Fill each of the 6 seam-side up domes with about 2 tablespoons of cocoa mix, 5 or 6 mini marshmallows, sprinkles, and candies, if using.
Repeat steps 9 and 10 with the remaining 6 chocolate domes. While the seam is still melted, place each on top of a cocoa-filled half sphere and press to cement the bomb shut.
Reheat the bowl of leftover chocolate over the double boiler or in the microwave, until just fluid. Using a spoon, drizzle some of the chocolate back and forth over the bombs to decorate. Garnish with sprinkles or crushed candies, if desired. Let the hot chocolate bombs sit at room temperature until completely set.
To serve, bring your favorite milk to a boil. Place a bomb in a mug, then pour the hot milk over top. Let sit briefly to melt, then swirl with a spoon to combine.
- As chocolate is the star ingredient here, make sure to use the highest quality. This means 65% or more cocoa in the bars you use.
- If you are finding it hard to coat the molds, you can use a pastry brush to paint the chocolate on. We suggest apply one layer, letting the chocolate set, then applying a second coat of chocolate to create structure.
- Heat your chocolate slowly as this prevents it from breaking. We like to use the double boiler method to help control this process, but you can use the microwave to melt the chocolate. Do this by microwaving for 30 seconds, stirring, then for 15-second increments from there.

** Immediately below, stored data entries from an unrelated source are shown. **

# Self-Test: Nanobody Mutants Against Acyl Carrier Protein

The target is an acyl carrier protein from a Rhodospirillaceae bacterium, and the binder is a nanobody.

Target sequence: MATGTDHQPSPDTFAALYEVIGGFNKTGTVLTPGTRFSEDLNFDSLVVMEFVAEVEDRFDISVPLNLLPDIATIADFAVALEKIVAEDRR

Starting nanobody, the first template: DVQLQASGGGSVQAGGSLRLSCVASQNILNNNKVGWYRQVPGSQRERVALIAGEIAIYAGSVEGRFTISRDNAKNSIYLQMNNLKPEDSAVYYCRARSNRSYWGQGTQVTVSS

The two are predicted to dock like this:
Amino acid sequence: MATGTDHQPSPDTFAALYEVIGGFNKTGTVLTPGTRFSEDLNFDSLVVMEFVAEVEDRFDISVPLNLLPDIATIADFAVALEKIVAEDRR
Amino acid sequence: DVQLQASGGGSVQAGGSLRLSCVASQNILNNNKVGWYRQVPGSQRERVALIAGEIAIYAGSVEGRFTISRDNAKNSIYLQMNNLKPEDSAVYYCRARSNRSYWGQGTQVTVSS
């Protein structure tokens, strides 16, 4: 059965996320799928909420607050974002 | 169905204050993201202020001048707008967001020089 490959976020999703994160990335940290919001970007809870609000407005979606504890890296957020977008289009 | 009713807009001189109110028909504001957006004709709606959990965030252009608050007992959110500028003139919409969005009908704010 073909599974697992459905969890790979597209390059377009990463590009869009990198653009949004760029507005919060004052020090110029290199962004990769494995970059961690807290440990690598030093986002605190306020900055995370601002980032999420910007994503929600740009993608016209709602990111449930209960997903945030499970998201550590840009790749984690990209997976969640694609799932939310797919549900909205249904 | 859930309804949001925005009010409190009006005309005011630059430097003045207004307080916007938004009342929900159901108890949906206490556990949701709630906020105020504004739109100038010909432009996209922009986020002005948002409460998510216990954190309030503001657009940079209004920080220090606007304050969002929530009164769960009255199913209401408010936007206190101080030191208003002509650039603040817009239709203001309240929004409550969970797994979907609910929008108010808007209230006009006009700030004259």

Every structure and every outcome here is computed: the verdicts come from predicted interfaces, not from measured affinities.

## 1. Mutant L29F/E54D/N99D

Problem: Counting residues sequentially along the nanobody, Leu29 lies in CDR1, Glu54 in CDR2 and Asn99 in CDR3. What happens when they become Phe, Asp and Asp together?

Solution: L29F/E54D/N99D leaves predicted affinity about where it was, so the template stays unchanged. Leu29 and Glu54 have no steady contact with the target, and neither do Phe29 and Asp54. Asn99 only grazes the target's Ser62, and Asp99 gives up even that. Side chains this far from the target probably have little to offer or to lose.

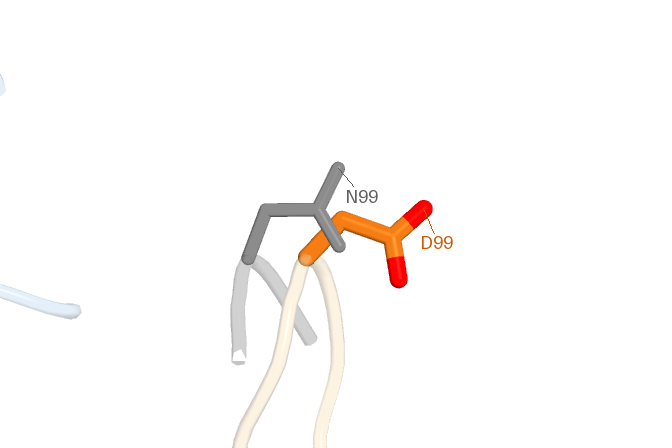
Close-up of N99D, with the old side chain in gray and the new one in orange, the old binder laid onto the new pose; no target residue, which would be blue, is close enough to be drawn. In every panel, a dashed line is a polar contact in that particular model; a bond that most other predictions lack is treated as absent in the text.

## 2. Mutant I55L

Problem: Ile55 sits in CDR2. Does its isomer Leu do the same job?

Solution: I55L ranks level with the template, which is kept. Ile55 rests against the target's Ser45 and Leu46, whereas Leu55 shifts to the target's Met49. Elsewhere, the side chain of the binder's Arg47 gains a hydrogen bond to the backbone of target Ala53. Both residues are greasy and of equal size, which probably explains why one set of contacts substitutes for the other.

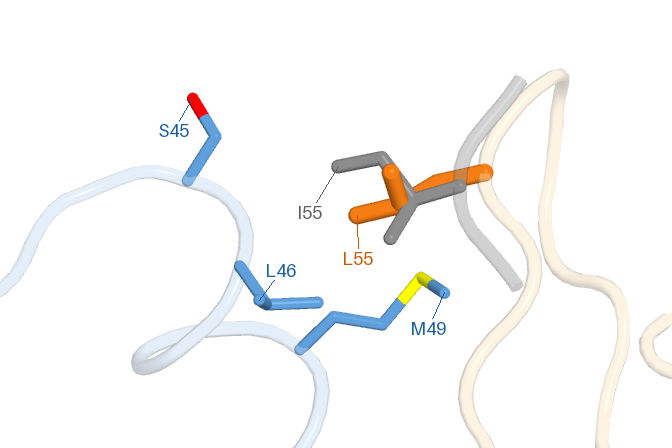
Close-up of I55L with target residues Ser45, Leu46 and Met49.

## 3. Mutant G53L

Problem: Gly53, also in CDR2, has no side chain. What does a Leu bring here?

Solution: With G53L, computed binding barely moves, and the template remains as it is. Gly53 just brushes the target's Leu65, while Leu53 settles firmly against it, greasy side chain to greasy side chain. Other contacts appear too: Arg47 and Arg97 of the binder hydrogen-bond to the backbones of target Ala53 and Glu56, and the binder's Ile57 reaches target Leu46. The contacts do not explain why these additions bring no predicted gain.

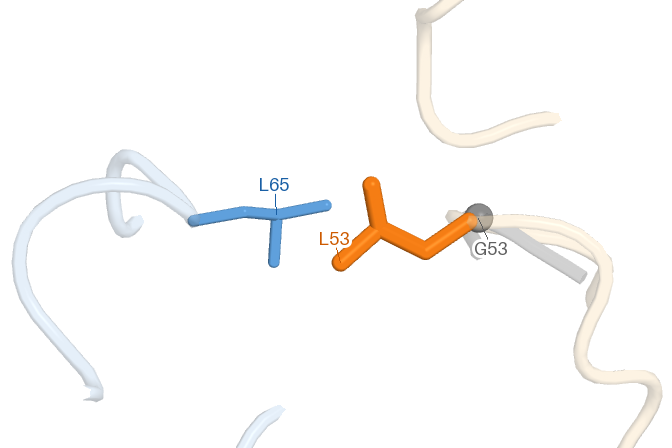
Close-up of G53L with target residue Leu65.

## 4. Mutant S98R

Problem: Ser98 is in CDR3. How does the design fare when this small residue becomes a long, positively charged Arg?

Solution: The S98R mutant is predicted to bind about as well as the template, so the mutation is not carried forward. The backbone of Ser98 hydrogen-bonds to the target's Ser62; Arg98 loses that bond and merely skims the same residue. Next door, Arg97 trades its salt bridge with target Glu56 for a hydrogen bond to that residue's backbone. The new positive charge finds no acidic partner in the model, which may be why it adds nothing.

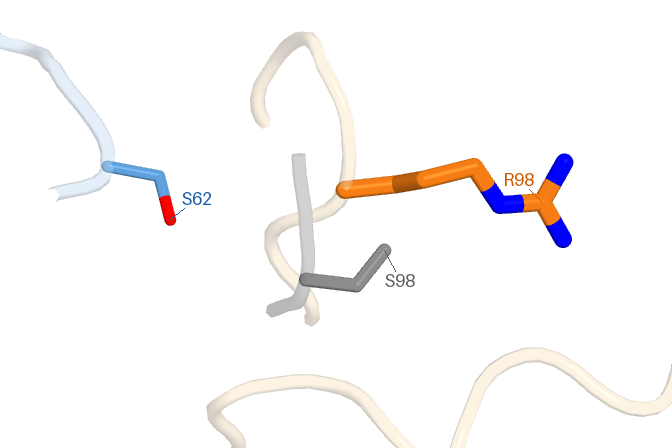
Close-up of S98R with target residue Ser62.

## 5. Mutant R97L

There are endless combinations to create the perfect hot chocolate bomb for you and your loved ones. Here are some of our favorites items to add along with the hot cocoa mix:
- Salted Caramel: caramel chips + sea salt
- Peppermint: chopped peppermint patties or crushed peppermint candies + white chocolate chips
- Peanut Butter: peanut butter chips or chopped Reese's
- Cookies n' Cream: crushed Oreos
- S'mores: crushed graham crackers
- Mocha: instant coffee + chocolate covered espresso beans
For the best flavor, use your hot chocolate bombs within the first 2 weeks. Depending on what ingredients are placed inside your chocolate bombs, they can be kept in airtight containers at room temperature for up to 3 months.
Do I need to temper the chocolate?
The short answer is no, but tempering provides a shiny finish and strong structure for your bombs. Although, we do not measure the temperature in this recipe, we do lean into the seeding method, making it a quick and easy process. This is when you melt most of the chocolate initially, then gradually add in the remaining chocolate, stabilizing the mixture by stirring in each addition before adding the next.